- Theatrical release poster
- Directed by: L. Balu
- Written by: A. L. Narayanan
- Starring: Jaishankar Anandan Thengai Srinivasan Suruli Rajan Bharathi Pushpamala Kumari Padmini
- Cinematography: C. A. S. Mani
- Edited by: L. Balu
- Music by: Vedha
- Production company: Modern Theatres
- Release date: 25 September 1969;
- Running time: 138 minutes
- Country: India
- Language: Tamil

= Naangu Killadigal =

Naangu Killadigal is a 1969 Indian Tamil-language crime comedy film edited and directed by L. Balu. The film has an ensemble cast including Jaishankar, Anandan, Thengai Srinivasan, Suruli Rajan, Bharathi, Pushpamala and Kumari Padmini. It revolves around four men producing a film, raising funds by committing crimes.

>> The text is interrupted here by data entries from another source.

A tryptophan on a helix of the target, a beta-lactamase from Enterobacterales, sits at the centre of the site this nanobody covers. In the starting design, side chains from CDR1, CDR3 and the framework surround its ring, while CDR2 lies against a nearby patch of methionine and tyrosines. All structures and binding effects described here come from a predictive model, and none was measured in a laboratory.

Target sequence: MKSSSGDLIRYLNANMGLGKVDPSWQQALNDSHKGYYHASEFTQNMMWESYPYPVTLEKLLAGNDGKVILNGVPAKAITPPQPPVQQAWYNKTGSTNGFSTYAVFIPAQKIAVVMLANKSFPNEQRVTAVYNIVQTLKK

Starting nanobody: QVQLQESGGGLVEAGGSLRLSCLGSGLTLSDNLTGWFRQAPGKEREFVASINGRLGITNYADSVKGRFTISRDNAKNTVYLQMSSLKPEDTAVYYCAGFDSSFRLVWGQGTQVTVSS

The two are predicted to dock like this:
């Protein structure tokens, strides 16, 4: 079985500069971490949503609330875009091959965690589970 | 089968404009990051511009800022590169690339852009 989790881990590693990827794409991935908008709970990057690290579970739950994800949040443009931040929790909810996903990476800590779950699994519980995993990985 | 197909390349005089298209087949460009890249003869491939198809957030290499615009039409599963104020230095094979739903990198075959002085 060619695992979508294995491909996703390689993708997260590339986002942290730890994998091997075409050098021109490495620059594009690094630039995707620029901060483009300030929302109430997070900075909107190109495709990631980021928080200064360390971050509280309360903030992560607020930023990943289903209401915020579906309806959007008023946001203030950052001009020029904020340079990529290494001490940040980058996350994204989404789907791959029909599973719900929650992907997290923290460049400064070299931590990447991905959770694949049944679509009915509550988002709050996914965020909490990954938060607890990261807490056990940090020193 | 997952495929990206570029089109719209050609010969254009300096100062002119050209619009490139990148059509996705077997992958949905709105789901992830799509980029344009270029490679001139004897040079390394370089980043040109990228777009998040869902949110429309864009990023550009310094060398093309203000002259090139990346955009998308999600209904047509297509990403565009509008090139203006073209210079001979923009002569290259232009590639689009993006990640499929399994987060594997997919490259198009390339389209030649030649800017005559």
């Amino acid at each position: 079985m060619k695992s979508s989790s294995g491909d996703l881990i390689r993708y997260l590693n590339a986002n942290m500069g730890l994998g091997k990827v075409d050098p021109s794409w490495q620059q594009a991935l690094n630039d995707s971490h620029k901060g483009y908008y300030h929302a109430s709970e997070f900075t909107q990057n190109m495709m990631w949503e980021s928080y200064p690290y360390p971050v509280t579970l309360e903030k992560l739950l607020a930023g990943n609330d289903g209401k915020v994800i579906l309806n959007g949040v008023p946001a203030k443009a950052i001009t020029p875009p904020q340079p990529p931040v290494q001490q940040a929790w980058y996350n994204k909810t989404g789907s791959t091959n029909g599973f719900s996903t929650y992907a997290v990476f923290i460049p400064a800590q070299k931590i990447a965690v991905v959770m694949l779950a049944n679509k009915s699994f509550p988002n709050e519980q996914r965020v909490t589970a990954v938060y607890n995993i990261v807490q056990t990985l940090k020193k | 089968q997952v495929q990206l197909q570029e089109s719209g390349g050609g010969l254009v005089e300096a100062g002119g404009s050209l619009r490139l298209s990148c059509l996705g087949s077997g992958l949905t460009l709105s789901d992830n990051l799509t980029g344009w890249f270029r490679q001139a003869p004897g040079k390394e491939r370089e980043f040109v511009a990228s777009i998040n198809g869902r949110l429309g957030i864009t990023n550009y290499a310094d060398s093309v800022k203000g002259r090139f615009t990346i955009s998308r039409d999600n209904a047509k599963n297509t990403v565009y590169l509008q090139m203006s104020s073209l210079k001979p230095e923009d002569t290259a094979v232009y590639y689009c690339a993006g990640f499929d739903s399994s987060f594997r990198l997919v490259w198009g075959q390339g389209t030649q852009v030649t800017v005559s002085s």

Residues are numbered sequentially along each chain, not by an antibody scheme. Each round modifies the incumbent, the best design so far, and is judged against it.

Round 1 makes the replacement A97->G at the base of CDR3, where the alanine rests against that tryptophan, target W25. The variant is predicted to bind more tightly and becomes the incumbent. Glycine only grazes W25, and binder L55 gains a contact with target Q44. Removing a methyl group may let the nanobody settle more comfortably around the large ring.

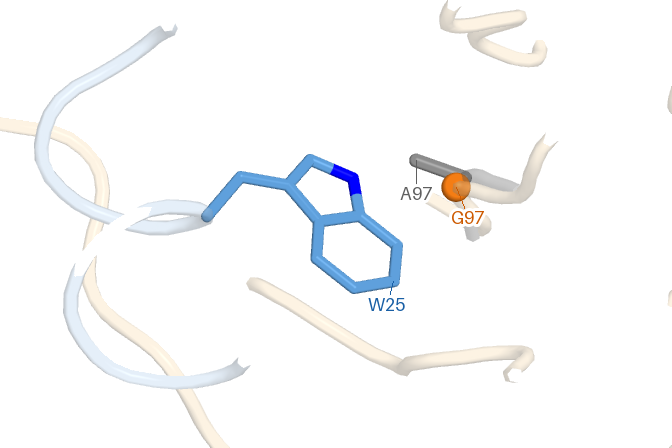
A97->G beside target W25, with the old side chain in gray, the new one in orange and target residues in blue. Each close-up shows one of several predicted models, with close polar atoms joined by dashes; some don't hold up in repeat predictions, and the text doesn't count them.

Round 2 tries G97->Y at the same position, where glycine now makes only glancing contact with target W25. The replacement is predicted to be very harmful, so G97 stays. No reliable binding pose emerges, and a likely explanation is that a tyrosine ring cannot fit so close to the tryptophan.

Naangu Killadigal was produced by Modern Theatres and written by A. L. Narayanan. It was released on 25 September 1969.

== Plot ==

Four ex-convicts come together to produce a film, repeating their crimes of theft to raise funds.

== Cast ==
- Male cast
- Jaishankar as Anandan (a) Kumar
- Anandan as Narendran
- Thengai Srinivasan as Velu (a) Natanam
- Suruli Rajan as Baba (a) Bhai
- Moorthy as Thandavam
- A. L. Narayanan as Tape Singaram
- Sivasooriyan as Bioscope
- Karikol Raju as Santhosh Kumari's father
- Krishna Rao as Narendran's secretary
- Chandran as Alwar
- Ramanathan as Rowdy Varadhan
- Manohar as Ganesan Iyer

- Female cast
- Bharathi as Santhosh Kumari
- Pushpamala as Pushpa (a) Pappa
- Kumari Padmini as Prema
- Ramani as Santhosh Kumari's mother

== Soundtrack ==
Music was by Vedha. Lyrics were written by Kannadasan and A. L. Narayanan.

| Song | Singers | Length |
|---|---|---|
| "Sevvaanathil Oru Natchathiram" | T. M. Soundararajan, P. Susheela | 03:22 |
| "Nenjikku Nimmathi" | P. Susheela | 03:19 |
| "Ethu Ethile" | P. Susheela, L. R. Eswari | 03:17 |
| "Pookkadi Pakkam" | S. V. Ponnusamy, L. R. Eswari | 03:56 |

== Release and reception ==
Naangu Killadigal was released on 25 September 1969. The Indian Express wrote, "The main defect of the movie is that you do not know where the parody ends and where they are serious. It is very much like the story of a person who cut his nose to spite his face. The movie is like an unrehearsed amateur drama".